«Apprendiamo con molta preoccupazione, attraverso i nostri referenti della Toscana, la notizia che all’interno di un RSA, per sopperire alla cronica carenza infermieristica, sarebbe stato nominato negli ultimi giorni un dirigente medico a svolgere l’importante funzione di coordinare il personale sanitario, ovvero infermieri (i pochi rimasti si legge in una nota), ma anche OSS.

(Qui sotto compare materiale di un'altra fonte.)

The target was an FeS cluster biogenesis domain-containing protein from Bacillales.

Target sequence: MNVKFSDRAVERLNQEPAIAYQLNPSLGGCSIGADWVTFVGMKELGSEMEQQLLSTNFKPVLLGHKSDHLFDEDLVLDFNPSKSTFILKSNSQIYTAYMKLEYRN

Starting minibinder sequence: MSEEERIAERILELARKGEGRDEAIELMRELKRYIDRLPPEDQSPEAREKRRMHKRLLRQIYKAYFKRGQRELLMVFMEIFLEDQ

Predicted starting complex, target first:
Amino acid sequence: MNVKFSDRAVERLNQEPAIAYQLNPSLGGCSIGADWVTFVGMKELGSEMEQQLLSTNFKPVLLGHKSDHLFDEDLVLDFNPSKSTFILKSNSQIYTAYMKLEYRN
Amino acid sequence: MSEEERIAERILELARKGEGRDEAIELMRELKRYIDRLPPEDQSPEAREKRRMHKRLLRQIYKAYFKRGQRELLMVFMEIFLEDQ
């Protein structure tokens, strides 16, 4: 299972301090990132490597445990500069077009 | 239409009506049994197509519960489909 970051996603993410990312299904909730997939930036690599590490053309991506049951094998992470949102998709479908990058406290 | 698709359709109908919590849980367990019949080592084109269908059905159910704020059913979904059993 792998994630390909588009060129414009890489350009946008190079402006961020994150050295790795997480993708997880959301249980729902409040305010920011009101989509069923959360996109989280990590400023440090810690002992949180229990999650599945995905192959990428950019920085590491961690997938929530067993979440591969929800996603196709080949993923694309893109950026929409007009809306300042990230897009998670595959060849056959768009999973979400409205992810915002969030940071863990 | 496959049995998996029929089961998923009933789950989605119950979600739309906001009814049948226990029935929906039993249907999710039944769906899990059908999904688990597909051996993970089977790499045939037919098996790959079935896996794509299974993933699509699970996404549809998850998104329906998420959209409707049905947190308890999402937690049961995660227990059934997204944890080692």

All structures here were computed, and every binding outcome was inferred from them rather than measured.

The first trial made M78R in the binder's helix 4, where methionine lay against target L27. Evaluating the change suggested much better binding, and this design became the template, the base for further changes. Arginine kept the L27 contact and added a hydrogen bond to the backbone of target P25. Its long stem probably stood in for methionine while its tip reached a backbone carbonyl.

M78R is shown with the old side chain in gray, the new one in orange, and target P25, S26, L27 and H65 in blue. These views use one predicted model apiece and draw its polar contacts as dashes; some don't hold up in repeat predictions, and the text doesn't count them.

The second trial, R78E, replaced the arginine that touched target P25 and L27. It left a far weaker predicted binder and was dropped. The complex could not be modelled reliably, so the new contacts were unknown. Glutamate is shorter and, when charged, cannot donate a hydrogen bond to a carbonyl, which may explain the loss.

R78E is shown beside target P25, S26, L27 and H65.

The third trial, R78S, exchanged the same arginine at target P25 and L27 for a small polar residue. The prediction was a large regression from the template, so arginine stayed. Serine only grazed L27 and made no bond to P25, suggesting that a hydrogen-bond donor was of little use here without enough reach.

Vorremmo innanzitutto ricordare ai protagonisti di questa vicenda che qualcosa di certo non quadra: non ci piace affatto assurgere al ruolo di guastafeste di turno, ma in questo caso c’è davvero poco da sprecarsi in elogi, poiché la legge parla chiaro, e prevede i requisiti che devono possedere coloro che ambiscono alla funzione di coordinatore, requisiti specifici ai quali non si può derogare».
Così Antonio De Palma, Presidente Nazionale del Nursing Up.

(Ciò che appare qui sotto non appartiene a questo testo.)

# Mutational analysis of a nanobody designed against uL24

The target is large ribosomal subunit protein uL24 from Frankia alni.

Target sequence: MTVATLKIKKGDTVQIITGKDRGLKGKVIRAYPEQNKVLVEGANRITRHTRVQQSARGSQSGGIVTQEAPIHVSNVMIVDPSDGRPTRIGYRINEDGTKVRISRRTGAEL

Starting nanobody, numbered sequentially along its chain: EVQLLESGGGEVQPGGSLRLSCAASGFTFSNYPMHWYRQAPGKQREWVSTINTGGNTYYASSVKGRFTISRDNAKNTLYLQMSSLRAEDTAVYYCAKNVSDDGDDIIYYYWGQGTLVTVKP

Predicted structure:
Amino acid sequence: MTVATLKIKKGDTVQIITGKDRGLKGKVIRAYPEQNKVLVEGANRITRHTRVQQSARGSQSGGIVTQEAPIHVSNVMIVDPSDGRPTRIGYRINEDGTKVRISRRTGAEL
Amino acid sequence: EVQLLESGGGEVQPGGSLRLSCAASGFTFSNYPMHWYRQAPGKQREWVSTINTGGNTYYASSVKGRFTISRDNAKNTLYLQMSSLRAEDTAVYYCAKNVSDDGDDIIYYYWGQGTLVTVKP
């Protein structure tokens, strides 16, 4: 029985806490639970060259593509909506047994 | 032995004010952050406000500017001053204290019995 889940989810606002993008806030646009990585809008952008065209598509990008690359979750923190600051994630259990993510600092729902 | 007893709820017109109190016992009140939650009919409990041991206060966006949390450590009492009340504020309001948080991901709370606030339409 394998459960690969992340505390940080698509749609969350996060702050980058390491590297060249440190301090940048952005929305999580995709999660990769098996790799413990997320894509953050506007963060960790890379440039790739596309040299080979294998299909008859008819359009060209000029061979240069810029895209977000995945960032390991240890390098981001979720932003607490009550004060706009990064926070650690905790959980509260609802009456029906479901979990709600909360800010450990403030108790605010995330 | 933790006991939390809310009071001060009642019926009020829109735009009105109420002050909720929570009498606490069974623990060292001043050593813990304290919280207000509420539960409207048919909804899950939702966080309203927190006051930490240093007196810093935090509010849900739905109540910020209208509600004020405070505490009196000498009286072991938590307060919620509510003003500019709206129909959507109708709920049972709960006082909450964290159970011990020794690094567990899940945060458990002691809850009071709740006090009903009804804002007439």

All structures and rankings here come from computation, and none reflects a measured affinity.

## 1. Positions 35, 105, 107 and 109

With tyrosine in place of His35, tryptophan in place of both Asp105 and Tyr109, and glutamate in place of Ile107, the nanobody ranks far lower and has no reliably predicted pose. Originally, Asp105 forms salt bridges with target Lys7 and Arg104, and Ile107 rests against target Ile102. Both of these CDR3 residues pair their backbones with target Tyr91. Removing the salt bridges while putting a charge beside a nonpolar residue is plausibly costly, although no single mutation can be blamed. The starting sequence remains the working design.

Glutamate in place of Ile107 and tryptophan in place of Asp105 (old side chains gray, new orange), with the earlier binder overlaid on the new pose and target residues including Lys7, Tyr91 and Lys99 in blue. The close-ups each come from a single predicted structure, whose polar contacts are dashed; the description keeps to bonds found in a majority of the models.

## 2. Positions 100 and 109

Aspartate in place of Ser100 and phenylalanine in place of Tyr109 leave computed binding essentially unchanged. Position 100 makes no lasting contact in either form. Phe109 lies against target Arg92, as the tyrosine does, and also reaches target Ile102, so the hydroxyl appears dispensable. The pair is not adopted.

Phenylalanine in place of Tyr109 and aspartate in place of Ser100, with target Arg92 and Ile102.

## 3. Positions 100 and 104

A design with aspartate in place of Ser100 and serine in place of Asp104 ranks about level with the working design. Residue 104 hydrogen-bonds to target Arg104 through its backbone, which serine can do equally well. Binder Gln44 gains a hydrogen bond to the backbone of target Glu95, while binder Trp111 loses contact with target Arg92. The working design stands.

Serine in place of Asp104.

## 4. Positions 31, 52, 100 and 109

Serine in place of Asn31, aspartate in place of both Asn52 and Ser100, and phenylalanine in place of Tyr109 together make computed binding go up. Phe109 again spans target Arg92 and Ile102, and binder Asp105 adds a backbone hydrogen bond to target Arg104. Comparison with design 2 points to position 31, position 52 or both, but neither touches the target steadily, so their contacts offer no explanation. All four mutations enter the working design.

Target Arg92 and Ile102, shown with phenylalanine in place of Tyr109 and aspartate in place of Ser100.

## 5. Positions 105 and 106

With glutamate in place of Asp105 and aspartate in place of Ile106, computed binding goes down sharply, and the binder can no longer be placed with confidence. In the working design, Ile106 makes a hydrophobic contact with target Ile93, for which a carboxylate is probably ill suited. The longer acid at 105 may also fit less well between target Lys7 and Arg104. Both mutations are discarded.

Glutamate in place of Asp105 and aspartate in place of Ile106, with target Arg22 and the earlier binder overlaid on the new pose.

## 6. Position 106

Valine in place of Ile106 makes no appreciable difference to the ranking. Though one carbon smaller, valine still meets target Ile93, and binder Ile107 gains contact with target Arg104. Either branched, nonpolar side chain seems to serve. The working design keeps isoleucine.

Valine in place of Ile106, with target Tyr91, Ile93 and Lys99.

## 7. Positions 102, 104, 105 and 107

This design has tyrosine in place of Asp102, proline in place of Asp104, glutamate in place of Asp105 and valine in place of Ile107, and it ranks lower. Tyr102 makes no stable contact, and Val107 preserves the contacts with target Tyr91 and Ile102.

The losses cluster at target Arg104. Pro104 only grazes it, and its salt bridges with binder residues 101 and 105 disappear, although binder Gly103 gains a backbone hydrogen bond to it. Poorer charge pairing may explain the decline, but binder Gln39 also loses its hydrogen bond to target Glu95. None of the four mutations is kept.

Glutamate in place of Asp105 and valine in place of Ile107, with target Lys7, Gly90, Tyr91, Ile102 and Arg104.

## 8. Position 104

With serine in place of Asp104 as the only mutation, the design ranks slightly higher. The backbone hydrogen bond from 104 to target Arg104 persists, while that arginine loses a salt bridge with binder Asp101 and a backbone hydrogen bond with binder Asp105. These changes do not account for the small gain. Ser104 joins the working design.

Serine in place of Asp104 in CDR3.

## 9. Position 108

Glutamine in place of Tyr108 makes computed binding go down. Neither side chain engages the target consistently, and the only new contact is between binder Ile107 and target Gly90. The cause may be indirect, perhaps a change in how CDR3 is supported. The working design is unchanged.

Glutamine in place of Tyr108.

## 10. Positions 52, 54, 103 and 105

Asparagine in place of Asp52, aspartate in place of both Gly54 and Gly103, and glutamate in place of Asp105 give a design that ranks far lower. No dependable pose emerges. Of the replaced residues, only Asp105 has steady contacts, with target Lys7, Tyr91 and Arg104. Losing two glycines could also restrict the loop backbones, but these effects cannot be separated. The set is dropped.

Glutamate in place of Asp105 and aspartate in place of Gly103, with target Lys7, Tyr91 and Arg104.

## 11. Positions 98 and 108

«I coordinatori dell’area infermieristica vengono specificatamente formati secondo le previsioni della legge numero 43 del 2006. Tale funzione deve essere esercitata da un professionista sanitario, nel nostro caso un infermiere, in possesso di un Master di 1 livello, al cui percorso di studi si viene ammessi dopo aver conseguito la laurea di medesimo livello.
Si parla di un percorso di studi specifico e differente, che altre qualifiche, anche mediche, non hanno- Si tratta di una attività che esprime responsabilità e funzioni che non possono afferire in alcun modo a persone che non vengono formate per assumere tali specifiche competenze, tanto meno i medici, “figli” di un percorso diametralmente opposto.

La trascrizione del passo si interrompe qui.